Quando viram o país inteiro a chamar-lhes barriguistas é que caíram em si. Ficaram chocados, nem queiram saber! O Angelo Correia até chorou. O Adriano Moreira nem sai de casa com vergonha.

Mas foi tudo um mal entendido. Não há deputados tubarões. Essa coisa de parasitas cá em Portugal já não existe. Os deputados estão decididos a rectificar os aumentos. Para 95%. Vão ver!

No meio desta comédia, o mais pândego é o sr. Carlos Brito, muito grave, a manifestar “preocupação”' porque os aumentos podem ser “um ponto de partida para uma casta privilegiada que se vá distanciando das condições em que vive a grande maioria do nosso povo”.
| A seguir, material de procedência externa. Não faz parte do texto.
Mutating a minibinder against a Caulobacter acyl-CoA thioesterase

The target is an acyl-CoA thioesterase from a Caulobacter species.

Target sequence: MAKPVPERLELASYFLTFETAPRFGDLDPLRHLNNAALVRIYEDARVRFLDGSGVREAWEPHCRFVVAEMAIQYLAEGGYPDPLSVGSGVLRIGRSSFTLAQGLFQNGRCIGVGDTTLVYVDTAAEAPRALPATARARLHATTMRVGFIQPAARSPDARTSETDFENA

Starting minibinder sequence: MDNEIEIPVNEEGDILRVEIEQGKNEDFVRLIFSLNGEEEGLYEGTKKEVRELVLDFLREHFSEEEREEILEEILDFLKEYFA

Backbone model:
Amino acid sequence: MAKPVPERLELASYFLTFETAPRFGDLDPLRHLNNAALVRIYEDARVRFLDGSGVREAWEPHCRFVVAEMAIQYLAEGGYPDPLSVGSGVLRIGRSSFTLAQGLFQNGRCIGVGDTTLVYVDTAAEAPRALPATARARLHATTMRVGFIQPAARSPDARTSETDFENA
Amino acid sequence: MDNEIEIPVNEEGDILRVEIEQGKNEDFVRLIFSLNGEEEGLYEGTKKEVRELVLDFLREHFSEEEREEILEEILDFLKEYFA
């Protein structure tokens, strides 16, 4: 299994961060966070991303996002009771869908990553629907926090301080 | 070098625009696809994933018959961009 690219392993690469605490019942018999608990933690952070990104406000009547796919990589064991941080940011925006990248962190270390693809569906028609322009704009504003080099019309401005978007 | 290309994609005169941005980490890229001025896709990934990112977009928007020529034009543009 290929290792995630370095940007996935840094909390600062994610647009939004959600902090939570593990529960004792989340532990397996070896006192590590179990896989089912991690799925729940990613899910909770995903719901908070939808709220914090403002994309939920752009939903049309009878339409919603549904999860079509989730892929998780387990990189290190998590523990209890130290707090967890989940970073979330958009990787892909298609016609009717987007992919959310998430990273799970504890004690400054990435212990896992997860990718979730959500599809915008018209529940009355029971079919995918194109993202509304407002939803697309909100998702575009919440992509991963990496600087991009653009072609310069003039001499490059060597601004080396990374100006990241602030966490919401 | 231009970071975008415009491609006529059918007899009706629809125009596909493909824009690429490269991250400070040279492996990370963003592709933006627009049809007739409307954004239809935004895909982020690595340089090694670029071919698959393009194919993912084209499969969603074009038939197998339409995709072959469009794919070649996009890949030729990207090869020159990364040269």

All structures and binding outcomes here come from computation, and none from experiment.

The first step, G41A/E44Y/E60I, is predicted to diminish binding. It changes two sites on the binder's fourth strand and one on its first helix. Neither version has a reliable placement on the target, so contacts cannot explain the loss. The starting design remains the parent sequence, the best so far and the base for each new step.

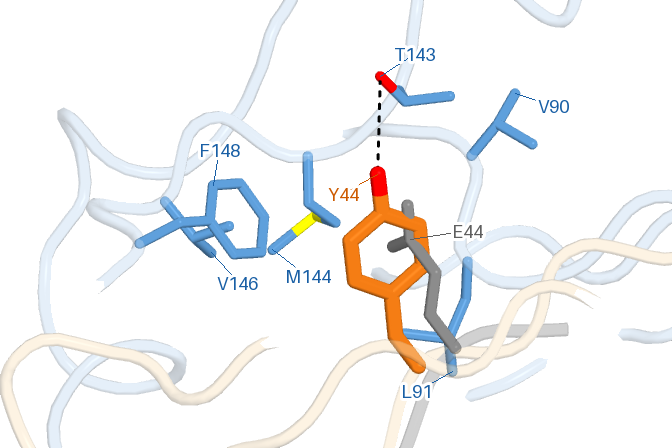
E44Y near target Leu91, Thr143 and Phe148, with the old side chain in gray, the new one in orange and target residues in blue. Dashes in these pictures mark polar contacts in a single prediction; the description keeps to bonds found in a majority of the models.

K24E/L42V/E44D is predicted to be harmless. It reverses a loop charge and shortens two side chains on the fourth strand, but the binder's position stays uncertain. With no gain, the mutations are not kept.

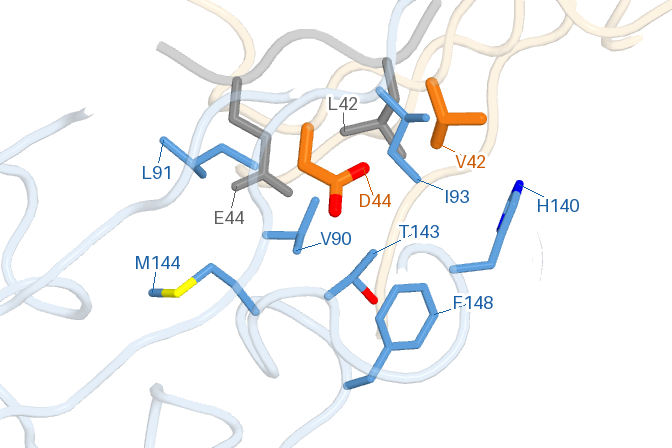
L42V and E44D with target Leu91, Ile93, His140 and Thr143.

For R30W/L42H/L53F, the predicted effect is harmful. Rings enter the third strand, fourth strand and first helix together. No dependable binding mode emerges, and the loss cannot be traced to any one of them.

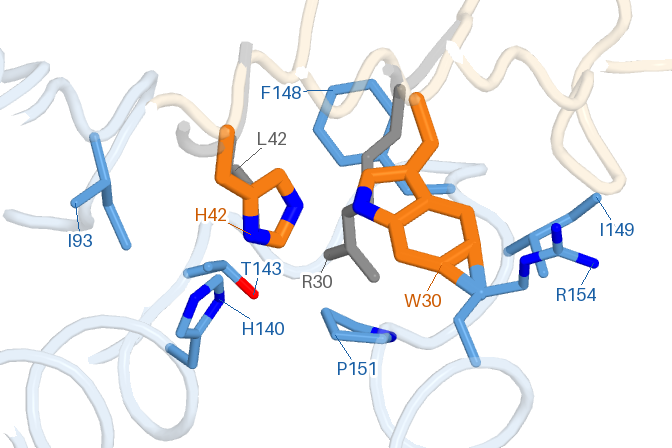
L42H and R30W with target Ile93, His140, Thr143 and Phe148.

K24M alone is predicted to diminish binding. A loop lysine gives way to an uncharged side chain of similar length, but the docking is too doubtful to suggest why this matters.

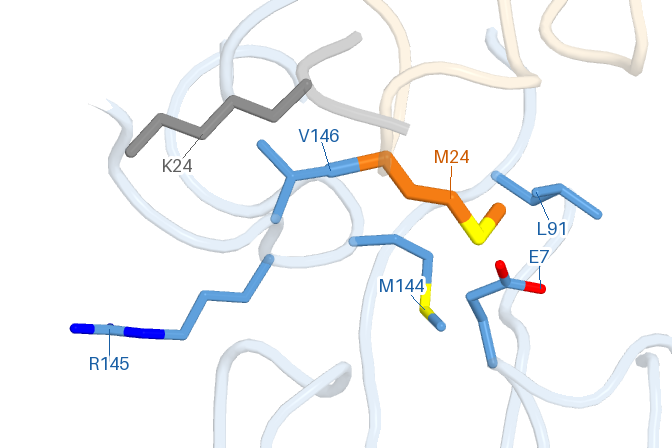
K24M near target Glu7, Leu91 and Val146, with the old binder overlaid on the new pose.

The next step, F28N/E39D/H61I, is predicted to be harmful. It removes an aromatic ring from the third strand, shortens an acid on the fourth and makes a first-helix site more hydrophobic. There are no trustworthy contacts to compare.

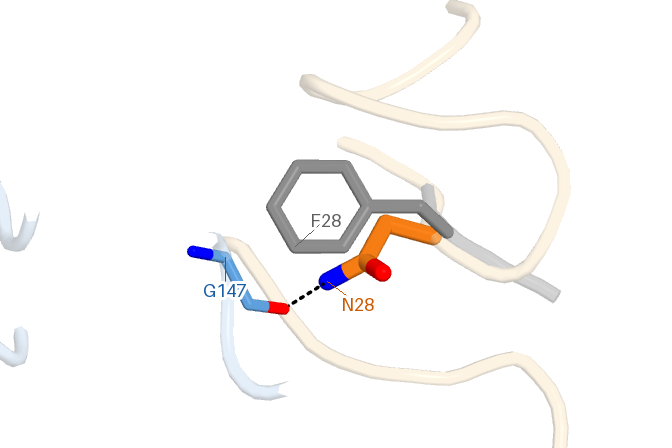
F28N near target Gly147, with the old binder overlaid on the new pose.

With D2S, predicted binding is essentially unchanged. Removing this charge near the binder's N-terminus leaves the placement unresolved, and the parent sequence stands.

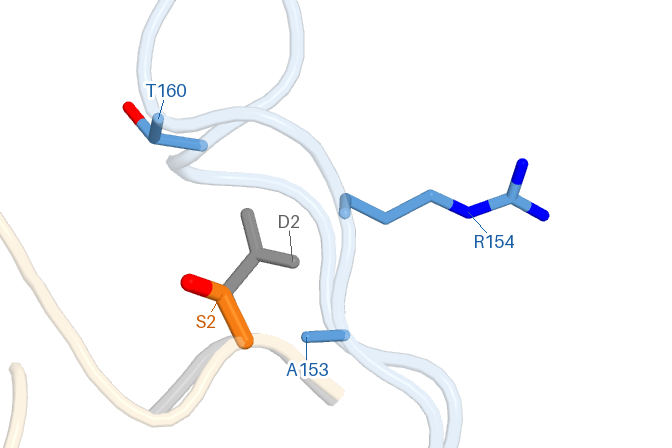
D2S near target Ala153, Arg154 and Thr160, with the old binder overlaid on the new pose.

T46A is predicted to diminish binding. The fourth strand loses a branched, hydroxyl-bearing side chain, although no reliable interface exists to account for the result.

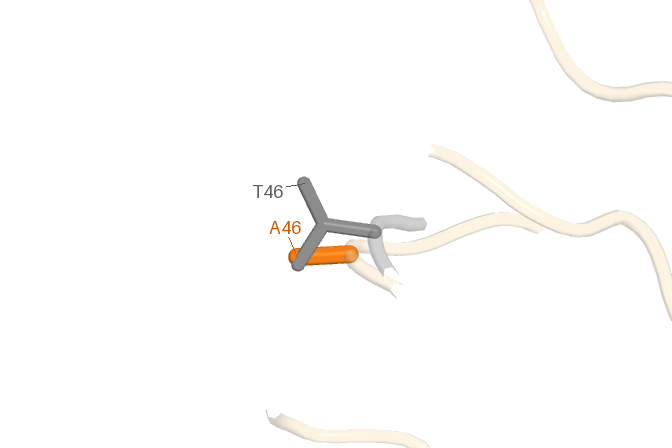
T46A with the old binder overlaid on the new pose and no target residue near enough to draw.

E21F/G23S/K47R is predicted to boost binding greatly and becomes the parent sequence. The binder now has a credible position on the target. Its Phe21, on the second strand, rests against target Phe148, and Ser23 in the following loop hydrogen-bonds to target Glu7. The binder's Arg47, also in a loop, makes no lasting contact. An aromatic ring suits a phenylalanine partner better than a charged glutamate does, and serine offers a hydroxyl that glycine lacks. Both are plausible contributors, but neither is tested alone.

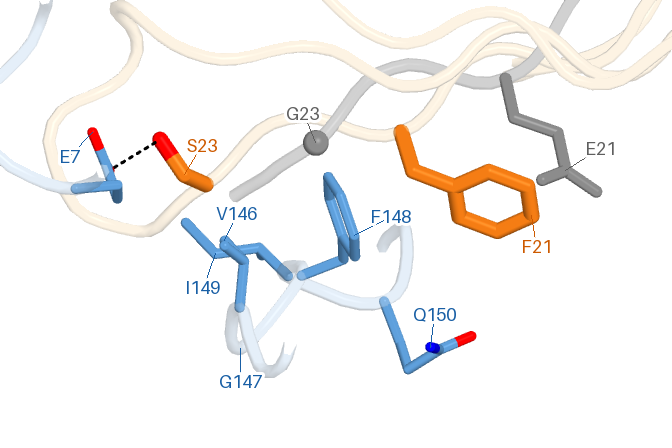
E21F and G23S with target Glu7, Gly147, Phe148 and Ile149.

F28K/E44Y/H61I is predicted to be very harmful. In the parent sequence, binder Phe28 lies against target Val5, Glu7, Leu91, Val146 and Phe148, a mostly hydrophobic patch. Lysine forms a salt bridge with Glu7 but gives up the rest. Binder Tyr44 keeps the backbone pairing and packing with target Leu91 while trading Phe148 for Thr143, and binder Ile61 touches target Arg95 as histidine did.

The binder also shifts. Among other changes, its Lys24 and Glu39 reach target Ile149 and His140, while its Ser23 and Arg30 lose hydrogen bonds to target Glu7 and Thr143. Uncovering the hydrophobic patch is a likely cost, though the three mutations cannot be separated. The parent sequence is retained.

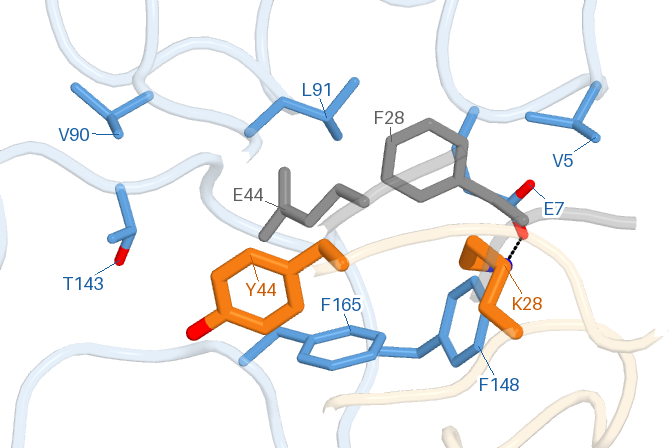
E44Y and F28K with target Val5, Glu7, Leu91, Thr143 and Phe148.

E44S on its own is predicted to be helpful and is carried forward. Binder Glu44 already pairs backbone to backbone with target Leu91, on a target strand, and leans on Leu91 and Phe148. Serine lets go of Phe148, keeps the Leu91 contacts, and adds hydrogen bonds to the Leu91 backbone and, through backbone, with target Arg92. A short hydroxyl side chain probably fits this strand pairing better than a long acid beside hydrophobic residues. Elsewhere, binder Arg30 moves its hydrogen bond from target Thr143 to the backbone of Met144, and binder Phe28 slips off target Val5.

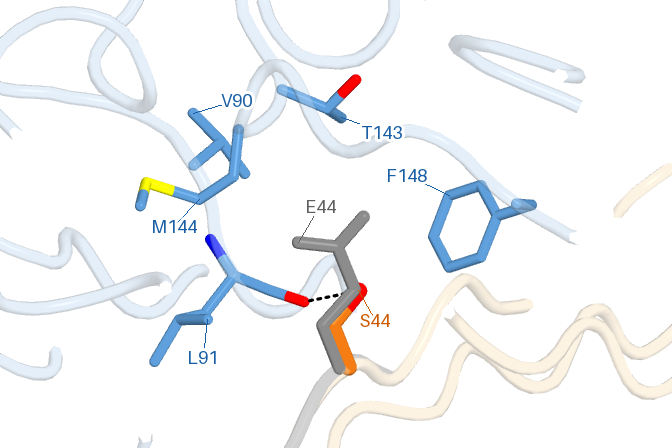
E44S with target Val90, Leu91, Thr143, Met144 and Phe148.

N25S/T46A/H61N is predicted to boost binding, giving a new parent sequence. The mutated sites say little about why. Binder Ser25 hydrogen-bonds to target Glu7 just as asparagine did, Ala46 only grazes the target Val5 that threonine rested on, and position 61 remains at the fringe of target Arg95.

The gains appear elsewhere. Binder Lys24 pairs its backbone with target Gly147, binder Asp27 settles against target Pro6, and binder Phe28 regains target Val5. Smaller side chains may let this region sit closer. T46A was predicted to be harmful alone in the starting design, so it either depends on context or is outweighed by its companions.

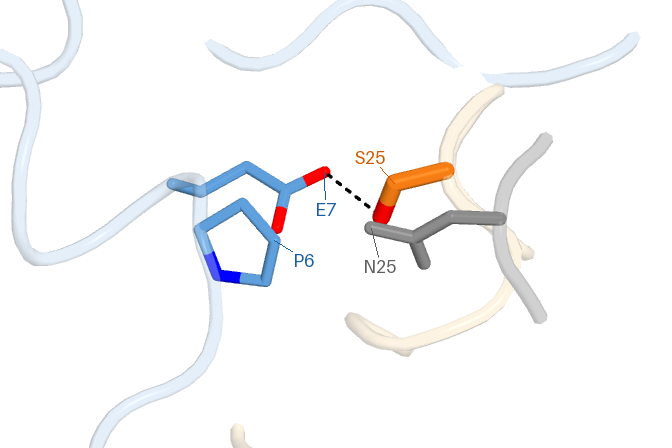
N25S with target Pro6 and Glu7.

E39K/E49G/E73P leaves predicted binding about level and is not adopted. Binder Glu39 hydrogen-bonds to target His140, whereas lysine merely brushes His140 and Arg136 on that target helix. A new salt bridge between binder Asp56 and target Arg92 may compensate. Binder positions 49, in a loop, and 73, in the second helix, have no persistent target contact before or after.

“Que se vá distanciando”, sr. Brito? Mas se os deputados estão mais longe do povo do que os marcianos da Terra! Perigo de uma “casta privilegiada”, sr. Brito? Então ainda não lhe constou que há para aí uma coisa chamada burguesia? “Ponto de partida”? Então ainda não notou que isto já vai a caminho da meta?

Este sr. Brito, sempre atarefado a pôr remendos no barco podre! Não há meio de entender que se trata é de o meter no fundo!


Observação: Tiro ao Alvo - Coluna de FMR no jornal Em Marcha e no jornal Política Operária.